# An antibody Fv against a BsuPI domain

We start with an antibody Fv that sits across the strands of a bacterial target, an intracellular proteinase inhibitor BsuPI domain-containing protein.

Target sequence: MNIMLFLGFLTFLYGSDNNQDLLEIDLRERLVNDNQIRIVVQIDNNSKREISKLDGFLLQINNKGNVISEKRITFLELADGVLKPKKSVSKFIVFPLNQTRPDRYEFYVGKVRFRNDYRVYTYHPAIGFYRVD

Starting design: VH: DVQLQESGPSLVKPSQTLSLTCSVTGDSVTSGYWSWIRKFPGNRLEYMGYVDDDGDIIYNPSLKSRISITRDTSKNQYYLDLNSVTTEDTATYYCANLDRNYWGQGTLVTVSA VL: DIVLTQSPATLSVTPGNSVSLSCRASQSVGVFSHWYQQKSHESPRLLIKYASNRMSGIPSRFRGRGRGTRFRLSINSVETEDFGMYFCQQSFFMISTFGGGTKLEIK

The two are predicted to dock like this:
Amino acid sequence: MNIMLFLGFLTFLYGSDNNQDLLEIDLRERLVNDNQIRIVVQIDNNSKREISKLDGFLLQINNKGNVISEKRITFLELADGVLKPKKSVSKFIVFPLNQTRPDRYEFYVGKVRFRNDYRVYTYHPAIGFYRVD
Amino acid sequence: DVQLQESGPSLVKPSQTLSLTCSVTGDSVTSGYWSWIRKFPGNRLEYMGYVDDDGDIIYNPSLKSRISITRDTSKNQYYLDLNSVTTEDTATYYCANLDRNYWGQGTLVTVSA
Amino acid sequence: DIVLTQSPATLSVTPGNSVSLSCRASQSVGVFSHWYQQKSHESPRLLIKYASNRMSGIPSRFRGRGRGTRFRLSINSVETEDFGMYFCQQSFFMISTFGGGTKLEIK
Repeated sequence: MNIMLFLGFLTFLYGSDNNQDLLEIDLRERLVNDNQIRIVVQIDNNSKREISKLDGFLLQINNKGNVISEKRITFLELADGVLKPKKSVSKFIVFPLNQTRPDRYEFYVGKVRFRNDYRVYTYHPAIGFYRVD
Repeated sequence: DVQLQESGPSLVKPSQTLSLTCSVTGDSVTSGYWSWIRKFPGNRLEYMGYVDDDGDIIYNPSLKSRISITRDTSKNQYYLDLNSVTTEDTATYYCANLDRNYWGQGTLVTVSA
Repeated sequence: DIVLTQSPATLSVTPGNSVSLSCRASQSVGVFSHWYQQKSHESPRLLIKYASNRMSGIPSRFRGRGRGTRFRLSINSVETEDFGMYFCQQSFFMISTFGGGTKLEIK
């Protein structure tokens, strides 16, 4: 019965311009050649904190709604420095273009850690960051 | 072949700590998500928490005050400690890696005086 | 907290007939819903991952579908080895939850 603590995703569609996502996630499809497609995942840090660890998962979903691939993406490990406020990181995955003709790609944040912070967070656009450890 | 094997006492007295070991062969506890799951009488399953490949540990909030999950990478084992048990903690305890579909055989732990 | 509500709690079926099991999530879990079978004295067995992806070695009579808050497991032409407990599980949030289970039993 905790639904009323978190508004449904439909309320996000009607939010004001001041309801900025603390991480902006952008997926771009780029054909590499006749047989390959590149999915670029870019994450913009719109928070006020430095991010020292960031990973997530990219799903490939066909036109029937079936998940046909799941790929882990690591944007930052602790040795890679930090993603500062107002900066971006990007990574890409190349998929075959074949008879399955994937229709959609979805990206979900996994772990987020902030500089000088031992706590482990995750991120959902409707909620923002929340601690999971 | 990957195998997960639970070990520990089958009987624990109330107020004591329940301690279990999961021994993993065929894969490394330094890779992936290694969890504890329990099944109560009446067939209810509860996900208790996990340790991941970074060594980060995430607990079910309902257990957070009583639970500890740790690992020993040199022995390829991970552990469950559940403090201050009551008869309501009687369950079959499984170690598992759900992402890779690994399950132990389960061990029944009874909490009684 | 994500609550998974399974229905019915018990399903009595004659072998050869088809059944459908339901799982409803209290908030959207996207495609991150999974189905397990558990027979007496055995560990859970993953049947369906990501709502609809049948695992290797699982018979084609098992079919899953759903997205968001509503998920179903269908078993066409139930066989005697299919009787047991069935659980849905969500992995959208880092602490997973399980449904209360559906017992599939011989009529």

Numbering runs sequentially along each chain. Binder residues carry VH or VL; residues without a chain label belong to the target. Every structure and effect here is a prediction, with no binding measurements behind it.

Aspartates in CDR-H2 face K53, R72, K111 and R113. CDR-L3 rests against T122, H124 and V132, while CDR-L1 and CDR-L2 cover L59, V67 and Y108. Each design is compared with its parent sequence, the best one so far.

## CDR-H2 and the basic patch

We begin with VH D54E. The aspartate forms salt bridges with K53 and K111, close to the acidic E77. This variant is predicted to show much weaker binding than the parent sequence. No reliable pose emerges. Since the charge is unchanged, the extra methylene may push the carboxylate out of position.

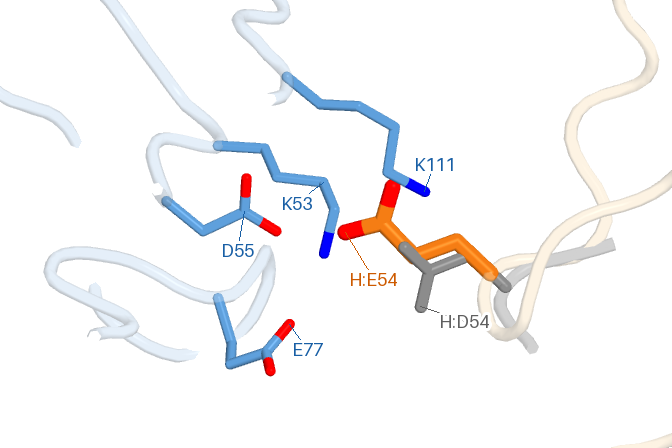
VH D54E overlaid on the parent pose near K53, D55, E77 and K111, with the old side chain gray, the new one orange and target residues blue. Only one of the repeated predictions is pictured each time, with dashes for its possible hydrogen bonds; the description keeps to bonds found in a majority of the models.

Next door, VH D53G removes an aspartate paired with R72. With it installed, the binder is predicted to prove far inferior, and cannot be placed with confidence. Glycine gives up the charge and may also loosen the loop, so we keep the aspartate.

◆ ◆ ◆ ◆ ◆

Work item: The answer should consist of every line above, exact and free of images.

Exercise solution:
# An antibody Fv against a BsuPI domain

We start with an antibody Fv that sits across the strands of a bacterial target, an intracellular proteinase inhibitor BsuPI domain-containing protein.

Target sequence: MNIMLFLGFLTFLYGSDNNQDLLEIDLRERLVNDNQIRIVVQIDNNSKREISKLDGFLLQINNKGNVISEKRITFLELADGVLKPKKSVSKFIVFPLNQTRPDRYEFYVGKVRFRNDYRVYTYHPAIGFYRVD

Starting design: VH: DVQLQESGPSLVKPSQTLSLTCSVTGDSVTSGYWSWIRKFPGNRLEYMGYVDDDGDIIYNPSLKSRISITRDTSKNQYYLDLNSVTTEDTATYYCANLDRNYWGQGTLVTVSA VL: DIVLTQSPATLSVTPGNSVSLSCRASQSVGVFSHWYQQKSHESPRLLIKYASNRMSGIPSRFRGRGRGTRFRLSINSVETEDFGMYFCQQSFFMISTFGGGTKLEIK

The two are predicted to dock like this:
Amino acid sequence: MNIMLFLGFLTFLYGSDNNQDLLEIDLRERLVNDNQIRIVVQIDNNSKREISKLDGFLLQINNKGNVISEKRITFLELADGVLKPKKSVSKFIVFPLNQTRPDRYEFYVGKVRFRNDYRVYTYHPAIGFYRVD
Amino acid sequence: DVQLQESGPSLVKPSQTLSLTCSVTGDSVTSGYWSWIRKFPGNRLEYMGYVDDDGDIIYNPSLKSRISITRDTSKNQYYLDLNSVTTEDTATYYCANLDRNYWGQGTLVTVSA
Amino acid sequence: DIVLTQSPATLSVTPGNSVSLSCRASQSVGVFSHWYQQKSHESPRLLIKYASNRMSGIPSRFRGRGRGTRFRLSINSVETEDFGMYFCQQSFFMISTFGGGTKLEIK
Repeated sequence: MNIMLFLGFLTFLYGSDNNQDLLEIDLRERLVNDNQIRIVVQIDNNSKREISKLDGFLLQINNKGNVISEKRITFLELADGVLKPKKSVSKFIVFPLNQTRPDRYEFYVGKVRFRNDYRVYTYHPAIGFYRVD
Repeated sequence: DVQLQESGPSLVKPSQTLSLTCSVTGDSVTSGYWSWIRKFPGNRLEYMGYVDDDGDIIYNPSLKSRISITRDTSKNQYYLDLNSVTTEDTATYYCANLDRNYWGQGTLVTVSA
Repeated sequence: DIVLTQSPATLSVTPGNSVSLSCRASQSVGVFSHWYQQKSHESPRLLIKYASNRMSGIPSRFRGRGRGTRFRLSINSVETEDFGMYFCQQSFFMISTFGGGTKLEIK
């Protein structure tokens, strides 16, 4: 019965311009050649904190709604420095273009850690960051 | 072949700590998500928490005050400690890696005086 | 907290007939819903991952579908080895939850 603590995703569609996502996630499809497609995942840090660890998962979903691939993406490990406020990181995955003709790609944040912070967070656009450890 | 094997006492007295070991062969506890799951009488399953490949540990909030999950990478084992048990903690305890579909055989732990 | 509500709690079926099991999530879990079978004295067995992806070695009579808050497991032409407990599980949030289970039993 905790639904009323978190508004449904439909309320996000009607939010004001001041309801900025603390991480902006952008997926771009780029054909590499006749047989390959590149999915670029870019994450913009719109928070006020430095991010020292960031990973997530990219799903490939066909036109029937079936998940046909799941790929882990690591944007930052602790040795890679930090993603500062107002900066971006990007990574890409190349998929075959074949008879399955994937229709959609979805990206979900996994772990987020902030500089000088031992706590482990995750991120959902409707909620923002929340601690999971 | 990957195998997960639970070990520990089958009987624990109330107020004591329940301690279990999961021994993993065929894969490394330094890779992936290694969890504890329990099944109560009446067939209810509860996900208790996990340790991941970074060594980060995430607990079910309902257990957070009583639970500890740790690992020993040199022995390829991970552990469950559940403090201050009551008869309501009687369950079959499984170690598992759900992402890779690994399950132990389960061990029944009874909490009684 | 994500609550998974399974229905019915018990399903009595004659072998050869088809059944459908339901799982409803209290908030959207996207495609991150999974189905397990558990027979007496055995560990859970993953049947369906990501709502609809049948695992290797699982018979084609098992079919899953759903997205968001509503998920179903269908078993066409139930066989005697299919009787047991069935659980849905969500992995959208880092602490997973399980449904209360559906017992599939011989009529």

Numbering runs sequentially along each chain. Binder residues carry VH or VL; residues without a chain label belong to the target. Every structure and effect here is a prediction, with no binding measurements behind it.

Aspartates in CDR-H2 face K53, R72, K111 and R113. CDR-L3 rests against T122, H124 and V132, while CDR-L1 and CDR-L2 cover L59, V67 and Y108. Each design is compared with its parent sequence, the best one so far.

## CDR-H2 and the basic patch

We begin with VH D54E. The aspartate forms salt bridges with K53 and K111, close to the acidic E77. This variant is predicted to show much weaker binding than the parent sequence. No reliable pose emerges. Since the charge is unchanged, the extra methylene may push the carboxylate out of position.

VH D54E overlaid on the parent pose near K53, D55, E77 and K111, with the old side chain gray, the new one orange and target residues blue. Only one of the repeated predictions is pictured each time, with dashes for its possible hydrogen bonds; the description keeps to bonds found in a majority of the models.

Next door, VH D53G removes an aspartate paired with R72. With it installed, the binder is predicted to prove far inferior, and cannot be placed with confidence. Glycine gives up the charge and may also loosen the loop, so we keep the aspartate.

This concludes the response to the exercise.